- [Aim of the exercise] In the data below, which lines hold "domain"? Copy every one.

Entries taken from a collection:
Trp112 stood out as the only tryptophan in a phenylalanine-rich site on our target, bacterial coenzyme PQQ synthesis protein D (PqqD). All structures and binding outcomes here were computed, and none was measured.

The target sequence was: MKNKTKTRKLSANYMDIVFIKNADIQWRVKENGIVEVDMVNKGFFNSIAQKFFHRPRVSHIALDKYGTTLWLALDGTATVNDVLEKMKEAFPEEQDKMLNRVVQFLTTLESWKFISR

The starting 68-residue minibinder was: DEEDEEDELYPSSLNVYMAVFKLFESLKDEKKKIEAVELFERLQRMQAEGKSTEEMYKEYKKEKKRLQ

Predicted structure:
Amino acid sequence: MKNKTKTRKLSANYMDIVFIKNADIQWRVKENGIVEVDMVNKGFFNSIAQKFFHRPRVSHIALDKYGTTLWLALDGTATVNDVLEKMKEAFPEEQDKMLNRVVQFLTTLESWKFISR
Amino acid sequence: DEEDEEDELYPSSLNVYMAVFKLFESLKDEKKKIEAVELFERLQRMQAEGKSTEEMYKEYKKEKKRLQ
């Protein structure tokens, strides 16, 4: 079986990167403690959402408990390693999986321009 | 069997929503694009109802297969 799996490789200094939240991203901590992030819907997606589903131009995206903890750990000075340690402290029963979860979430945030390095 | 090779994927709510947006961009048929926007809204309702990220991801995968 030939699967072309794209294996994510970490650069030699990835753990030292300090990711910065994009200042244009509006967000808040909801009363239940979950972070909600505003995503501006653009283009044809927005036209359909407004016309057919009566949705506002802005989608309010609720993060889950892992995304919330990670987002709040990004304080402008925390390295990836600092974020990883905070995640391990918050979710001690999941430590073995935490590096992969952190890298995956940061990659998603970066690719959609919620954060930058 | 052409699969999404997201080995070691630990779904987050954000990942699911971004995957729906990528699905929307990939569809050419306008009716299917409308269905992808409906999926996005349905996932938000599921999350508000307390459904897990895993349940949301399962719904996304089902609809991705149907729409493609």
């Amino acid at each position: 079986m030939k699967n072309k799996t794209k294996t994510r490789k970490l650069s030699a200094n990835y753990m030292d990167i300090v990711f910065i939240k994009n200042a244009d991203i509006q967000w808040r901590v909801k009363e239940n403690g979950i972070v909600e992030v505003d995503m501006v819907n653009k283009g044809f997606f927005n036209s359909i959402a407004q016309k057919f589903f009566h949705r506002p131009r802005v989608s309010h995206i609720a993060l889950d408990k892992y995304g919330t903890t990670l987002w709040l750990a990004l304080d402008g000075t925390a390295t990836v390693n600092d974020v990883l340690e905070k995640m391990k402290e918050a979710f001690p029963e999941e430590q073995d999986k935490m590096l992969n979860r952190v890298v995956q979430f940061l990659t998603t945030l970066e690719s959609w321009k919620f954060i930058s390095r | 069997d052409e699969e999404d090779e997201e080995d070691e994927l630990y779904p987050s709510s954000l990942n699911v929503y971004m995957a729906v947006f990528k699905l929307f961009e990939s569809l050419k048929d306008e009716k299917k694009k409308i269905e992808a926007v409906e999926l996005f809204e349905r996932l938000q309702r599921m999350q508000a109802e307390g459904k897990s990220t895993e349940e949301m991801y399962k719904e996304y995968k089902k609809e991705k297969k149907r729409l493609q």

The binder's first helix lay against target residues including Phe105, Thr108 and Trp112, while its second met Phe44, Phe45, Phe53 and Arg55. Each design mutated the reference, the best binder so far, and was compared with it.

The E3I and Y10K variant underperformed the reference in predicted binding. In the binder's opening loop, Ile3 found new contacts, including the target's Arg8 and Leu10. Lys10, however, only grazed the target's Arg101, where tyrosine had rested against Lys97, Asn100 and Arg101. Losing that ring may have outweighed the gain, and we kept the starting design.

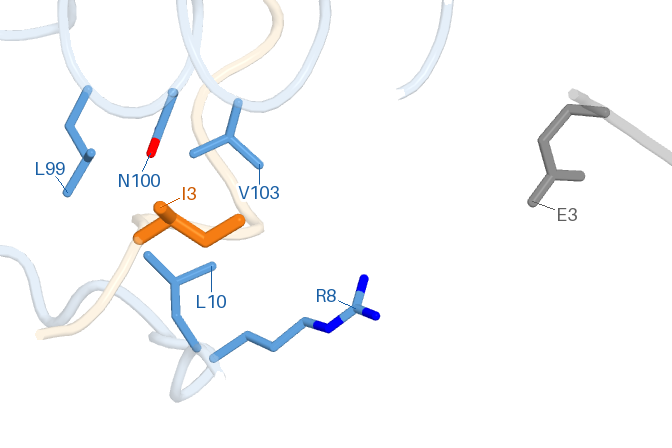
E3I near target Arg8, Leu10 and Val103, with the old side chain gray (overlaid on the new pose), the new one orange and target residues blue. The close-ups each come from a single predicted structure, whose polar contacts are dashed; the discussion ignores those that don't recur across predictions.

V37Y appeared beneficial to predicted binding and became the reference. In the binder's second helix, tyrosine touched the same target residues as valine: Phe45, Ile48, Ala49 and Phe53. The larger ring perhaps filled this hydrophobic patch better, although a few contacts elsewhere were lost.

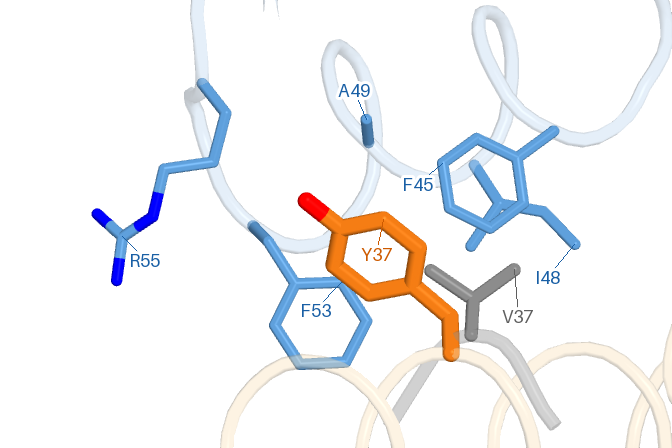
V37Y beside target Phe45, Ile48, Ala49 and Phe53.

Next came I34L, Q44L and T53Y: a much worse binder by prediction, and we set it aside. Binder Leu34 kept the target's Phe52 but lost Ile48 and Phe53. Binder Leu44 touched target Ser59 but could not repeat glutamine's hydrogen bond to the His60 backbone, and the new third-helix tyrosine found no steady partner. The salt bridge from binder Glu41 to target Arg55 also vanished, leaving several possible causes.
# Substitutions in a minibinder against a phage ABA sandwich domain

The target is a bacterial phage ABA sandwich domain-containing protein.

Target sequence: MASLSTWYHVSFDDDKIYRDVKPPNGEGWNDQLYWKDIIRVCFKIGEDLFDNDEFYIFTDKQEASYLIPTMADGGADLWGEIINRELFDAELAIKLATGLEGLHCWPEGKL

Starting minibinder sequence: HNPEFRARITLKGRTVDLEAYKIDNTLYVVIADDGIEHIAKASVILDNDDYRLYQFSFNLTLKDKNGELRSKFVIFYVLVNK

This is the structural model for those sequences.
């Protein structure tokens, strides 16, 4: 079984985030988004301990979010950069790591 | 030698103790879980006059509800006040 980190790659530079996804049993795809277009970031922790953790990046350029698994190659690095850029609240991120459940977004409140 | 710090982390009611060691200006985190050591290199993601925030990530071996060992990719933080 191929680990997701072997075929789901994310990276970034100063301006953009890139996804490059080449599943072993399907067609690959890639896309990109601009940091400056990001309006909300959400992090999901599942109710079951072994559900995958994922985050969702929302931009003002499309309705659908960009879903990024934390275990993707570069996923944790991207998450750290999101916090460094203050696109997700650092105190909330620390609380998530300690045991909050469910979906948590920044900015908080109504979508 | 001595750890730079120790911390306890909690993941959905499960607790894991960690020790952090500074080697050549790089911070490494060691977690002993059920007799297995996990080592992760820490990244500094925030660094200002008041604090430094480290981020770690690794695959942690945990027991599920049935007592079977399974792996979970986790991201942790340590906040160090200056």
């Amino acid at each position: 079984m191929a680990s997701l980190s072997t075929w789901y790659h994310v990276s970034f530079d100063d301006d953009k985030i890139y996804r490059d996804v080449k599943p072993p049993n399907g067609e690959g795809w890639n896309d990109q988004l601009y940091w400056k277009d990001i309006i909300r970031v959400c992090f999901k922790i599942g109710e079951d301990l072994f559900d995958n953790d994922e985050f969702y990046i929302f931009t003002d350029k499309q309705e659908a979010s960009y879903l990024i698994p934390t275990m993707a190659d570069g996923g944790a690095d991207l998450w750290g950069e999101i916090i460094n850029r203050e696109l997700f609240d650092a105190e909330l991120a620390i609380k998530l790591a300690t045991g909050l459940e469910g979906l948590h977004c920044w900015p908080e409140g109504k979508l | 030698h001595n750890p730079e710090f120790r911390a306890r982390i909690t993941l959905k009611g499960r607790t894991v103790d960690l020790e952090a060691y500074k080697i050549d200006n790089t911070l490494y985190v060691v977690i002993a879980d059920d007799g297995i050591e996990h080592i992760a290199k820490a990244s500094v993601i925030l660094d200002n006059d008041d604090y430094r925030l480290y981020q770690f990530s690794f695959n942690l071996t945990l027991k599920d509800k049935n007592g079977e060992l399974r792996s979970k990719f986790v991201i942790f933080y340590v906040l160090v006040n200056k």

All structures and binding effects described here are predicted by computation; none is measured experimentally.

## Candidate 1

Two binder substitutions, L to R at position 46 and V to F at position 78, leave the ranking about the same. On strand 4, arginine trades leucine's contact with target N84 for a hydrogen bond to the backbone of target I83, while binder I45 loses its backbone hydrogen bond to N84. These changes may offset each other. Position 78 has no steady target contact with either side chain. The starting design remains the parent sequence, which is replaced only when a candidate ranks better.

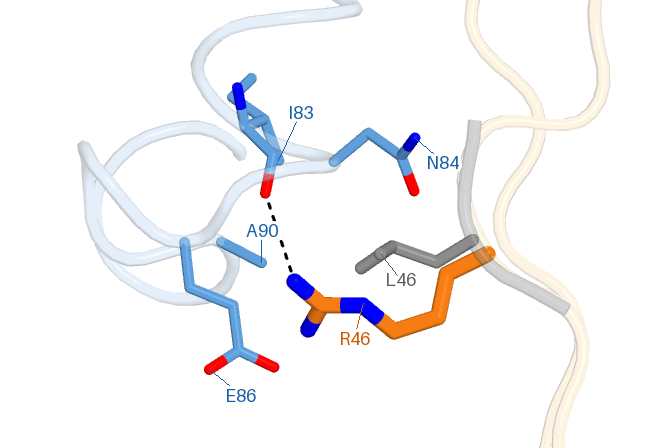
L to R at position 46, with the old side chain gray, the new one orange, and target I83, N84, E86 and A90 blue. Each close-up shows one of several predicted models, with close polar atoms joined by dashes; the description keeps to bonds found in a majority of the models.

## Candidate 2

- [Solution for this problem]
# Substitutions in a minibinder against a phage ABA sandwich domain
The target is a bacterial phage ABA sandwich domain-containing protein.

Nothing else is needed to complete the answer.